*Task to complete*
Write out, word for word, every line in the data below from the one containing "All structures and" to the one containing "## R30N and K38S", both of them included.

Source data
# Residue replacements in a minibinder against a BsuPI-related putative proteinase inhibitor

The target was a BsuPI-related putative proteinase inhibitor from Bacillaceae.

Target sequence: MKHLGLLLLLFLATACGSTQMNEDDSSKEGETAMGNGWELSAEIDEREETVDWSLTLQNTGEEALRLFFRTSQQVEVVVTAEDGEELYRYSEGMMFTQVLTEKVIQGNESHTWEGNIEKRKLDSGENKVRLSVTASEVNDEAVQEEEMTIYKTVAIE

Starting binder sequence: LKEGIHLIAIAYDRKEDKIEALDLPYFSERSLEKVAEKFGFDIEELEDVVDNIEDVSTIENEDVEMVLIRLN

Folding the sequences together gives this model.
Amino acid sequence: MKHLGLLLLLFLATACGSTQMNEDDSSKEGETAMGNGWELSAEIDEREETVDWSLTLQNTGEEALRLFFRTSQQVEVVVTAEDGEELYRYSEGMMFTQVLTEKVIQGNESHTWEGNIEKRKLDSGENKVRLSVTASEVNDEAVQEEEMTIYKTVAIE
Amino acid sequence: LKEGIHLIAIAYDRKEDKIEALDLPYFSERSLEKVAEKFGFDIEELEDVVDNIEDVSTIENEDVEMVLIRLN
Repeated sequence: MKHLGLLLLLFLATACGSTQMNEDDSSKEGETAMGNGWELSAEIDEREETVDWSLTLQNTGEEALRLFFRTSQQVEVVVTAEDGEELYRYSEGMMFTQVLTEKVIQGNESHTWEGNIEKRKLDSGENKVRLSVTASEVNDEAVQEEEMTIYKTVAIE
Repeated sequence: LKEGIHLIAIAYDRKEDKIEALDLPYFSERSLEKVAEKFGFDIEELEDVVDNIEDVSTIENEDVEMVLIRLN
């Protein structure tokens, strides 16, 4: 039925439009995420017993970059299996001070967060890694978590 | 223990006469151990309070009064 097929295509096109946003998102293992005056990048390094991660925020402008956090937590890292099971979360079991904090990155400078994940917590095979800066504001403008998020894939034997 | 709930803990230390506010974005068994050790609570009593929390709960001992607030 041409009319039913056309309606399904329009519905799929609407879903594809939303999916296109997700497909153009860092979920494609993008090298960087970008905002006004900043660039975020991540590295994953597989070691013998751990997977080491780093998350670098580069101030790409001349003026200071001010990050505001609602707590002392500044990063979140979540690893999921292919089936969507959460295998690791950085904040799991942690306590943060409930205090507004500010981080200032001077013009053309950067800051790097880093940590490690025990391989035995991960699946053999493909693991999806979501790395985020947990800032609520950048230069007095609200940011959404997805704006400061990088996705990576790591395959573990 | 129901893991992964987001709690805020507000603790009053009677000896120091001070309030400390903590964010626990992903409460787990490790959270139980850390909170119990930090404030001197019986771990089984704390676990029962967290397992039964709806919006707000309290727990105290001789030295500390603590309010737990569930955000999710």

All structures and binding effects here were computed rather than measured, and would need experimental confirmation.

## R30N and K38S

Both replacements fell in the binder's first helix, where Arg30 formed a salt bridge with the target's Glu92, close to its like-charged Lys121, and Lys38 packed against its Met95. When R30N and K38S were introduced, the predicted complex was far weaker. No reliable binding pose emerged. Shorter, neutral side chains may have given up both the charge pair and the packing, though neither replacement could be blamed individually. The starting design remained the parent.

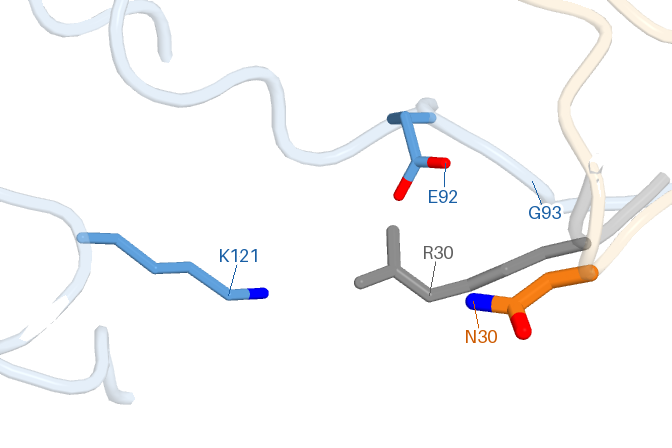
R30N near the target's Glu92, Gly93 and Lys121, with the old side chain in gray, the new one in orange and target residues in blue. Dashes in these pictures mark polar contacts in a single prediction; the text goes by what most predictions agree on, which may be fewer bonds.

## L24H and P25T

*Solution to the exercise*
All structures and binding effects here were computed rather than measured, and would need experimental confirmation.

## R30N and K38S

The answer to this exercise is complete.